Irish produce from Waterford is carried to London by various routes: direct to the latter by sea; by sea to Bristol, and thence by rail, 119 miles to London; by sea to Milford, and thence by rail, 282 miles; and by sea to Liverpool, and thence by rail 201 miles. The rates viâ Bristol are, and must be, fixed with reference to those charged by sea, and those viâ Milford and viâ Liverpool, must be the same, or nearly so, as those charged viâ Bristol. Yet, according to the views of some persons, this competition is unfair to intermediate towns between Milford and London, and between Liverpool and London, between which intermediate places and London the rates are higher, or higher in proportion, than those charged between London and Waterford. There are complaints as to this disparity, although the competition, if any exists, would continue, even if no Irish traffic were carried viâ Milford at all.

Similar observations apply to traffic between Dublin and Liverpool. Between these cities there is daily steam communication; so that goods carried by sea to Holyhead, and thence by rail, may be conveyed throughout at lower rates than those charged for traffic for places intermediate between Liverpool and Holyhead. Indeed, sea competition influences the rates for traffic between Dublin and Manchester.
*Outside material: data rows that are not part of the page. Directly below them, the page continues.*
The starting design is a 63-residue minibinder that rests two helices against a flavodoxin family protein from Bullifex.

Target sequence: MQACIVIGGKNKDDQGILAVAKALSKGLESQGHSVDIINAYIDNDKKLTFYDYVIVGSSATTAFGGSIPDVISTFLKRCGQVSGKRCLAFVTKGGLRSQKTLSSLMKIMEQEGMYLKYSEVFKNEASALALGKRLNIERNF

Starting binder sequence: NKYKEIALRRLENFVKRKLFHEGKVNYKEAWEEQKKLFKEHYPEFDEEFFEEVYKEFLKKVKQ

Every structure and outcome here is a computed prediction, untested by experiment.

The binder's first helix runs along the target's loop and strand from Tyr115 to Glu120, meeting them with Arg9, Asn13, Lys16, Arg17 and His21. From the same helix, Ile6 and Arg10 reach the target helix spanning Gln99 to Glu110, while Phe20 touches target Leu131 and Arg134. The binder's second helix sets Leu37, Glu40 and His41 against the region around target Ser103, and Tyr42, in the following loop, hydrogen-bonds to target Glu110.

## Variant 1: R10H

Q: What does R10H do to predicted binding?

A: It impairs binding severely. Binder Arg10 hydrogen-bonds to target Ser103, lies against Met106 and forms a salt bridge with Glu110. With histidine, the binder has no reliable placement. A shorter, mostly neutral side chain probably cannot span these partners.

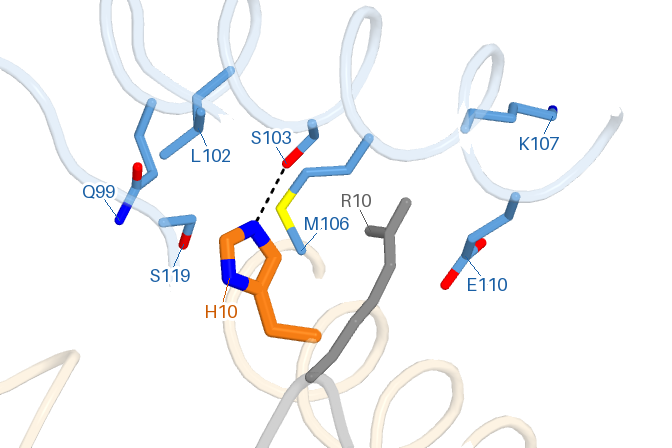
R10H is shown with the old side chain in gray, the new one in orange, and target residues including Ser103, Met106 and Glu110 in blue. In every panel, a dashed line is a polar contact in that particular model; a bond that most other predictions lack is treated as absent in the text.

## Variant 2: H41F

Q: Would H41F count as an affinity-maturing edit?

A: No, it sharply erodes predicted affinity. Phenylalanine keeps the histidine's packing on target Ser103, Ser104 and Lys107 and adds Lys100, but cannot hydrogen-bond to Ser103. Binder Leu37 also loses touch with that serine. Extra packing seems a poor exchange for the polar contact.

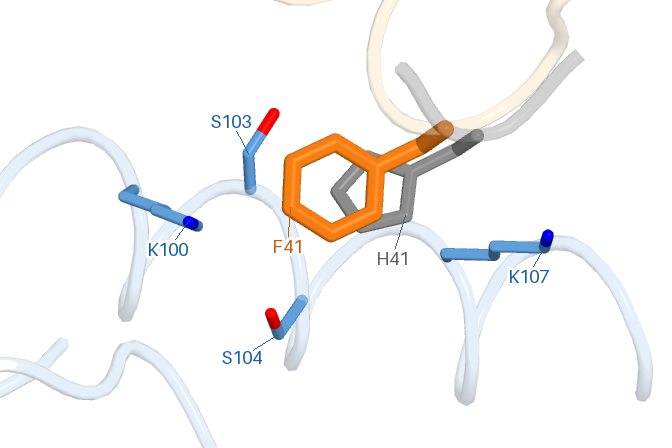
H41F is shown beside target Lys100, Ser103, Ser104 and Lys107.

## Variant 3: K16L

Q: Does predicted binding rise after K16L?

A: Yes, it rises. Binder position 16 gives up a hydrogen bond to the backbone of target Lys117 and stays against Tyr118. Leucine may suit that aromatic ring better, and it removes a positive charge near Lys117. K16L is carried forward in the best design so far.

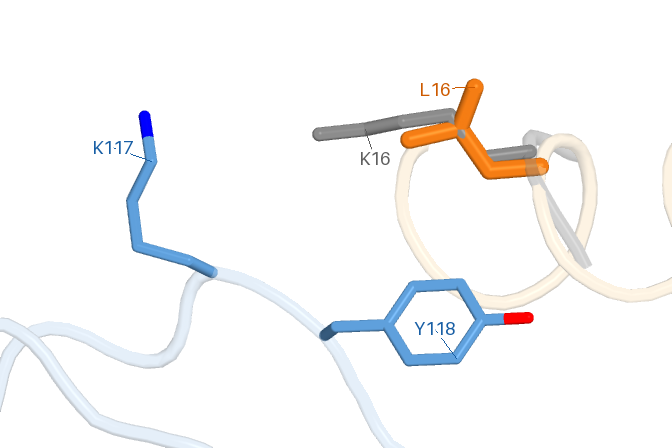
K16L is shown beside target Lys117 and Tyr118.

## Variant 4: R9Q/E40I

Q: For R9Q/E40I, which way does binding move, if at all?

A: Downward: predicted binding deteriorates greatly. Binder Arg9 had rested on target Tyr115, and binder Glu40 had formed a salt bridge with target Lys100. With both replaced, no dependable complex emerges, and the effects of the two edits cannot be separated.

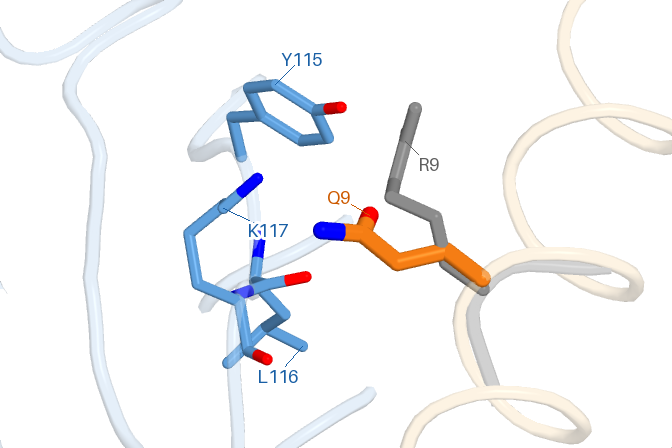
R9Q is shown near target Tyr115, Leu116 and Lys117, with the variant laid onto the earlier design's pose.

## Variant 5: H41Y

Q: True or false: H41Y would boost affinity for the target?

Traffic is carried by sea, viâ Liverpool, and thence by rail (31 miles) to Manchester, while the distance by rail from the latter place to Holyhead is 122 miles. Consequently the rates between Manchester and Dublin, viâ Holyhead, are less than to some intermediate places.[16]

Tea imported into London may be carried by sea direct to Newcastle or Liverpool. Iron manufactured at Middlesboro’ or in South Wales can be conveyed by water at low freights to London. So, too, tin-plates may be conveyed by water from Glamorganshire to Liverpool. If the importer or the manufacturer, therefore, desires to send, or the companies desire to carry, any of those goods by railway, special rates yielding only a small profit to the companies must be quoted; otherwise the whole, or nearly the whole of such articles, would be sent by sea. Such reduced rates are complained of because of their being less in gross or per mile than those for the same or similar articles carried for the like or less distances. But grocers or consumers of tea, iron merchants or blacksmiths in inland towns, or manufacturers whose works are near the port of shipment would derive no advantage from all these goods being carried by sea at the same or even lower rates than those now charged by railway. The influence of the sea, “the great free trader” as it has been called, is vast and far reaching. England and Scotland being an island, there is all round the coast direct competition with the sea. It exists for instance between London and Yarmouth, Hull, Newcastle-on-Tyne, Leith, Aberdeen on the eastern coast; and between London, Southampton and Plymouth, and the west coast ports, that is, Bristol, the South Wales ports, Liverpool and Glasgow.

If railways in England did not compete with transport by the sea they would in many cases be of comparatively little use to manufacturers and merchants. Only by such competition do they fully minister to the requirements of the trade of the country. If all the intermediate rates were to be brought down to the level of those charged between port and port what would be the result? The companies would have to raise their port to port rates. The public would lose the benefit of rail carriage for goods sent between port and port, and the companies the profit they might have derived from such goods. Who would be the gainer?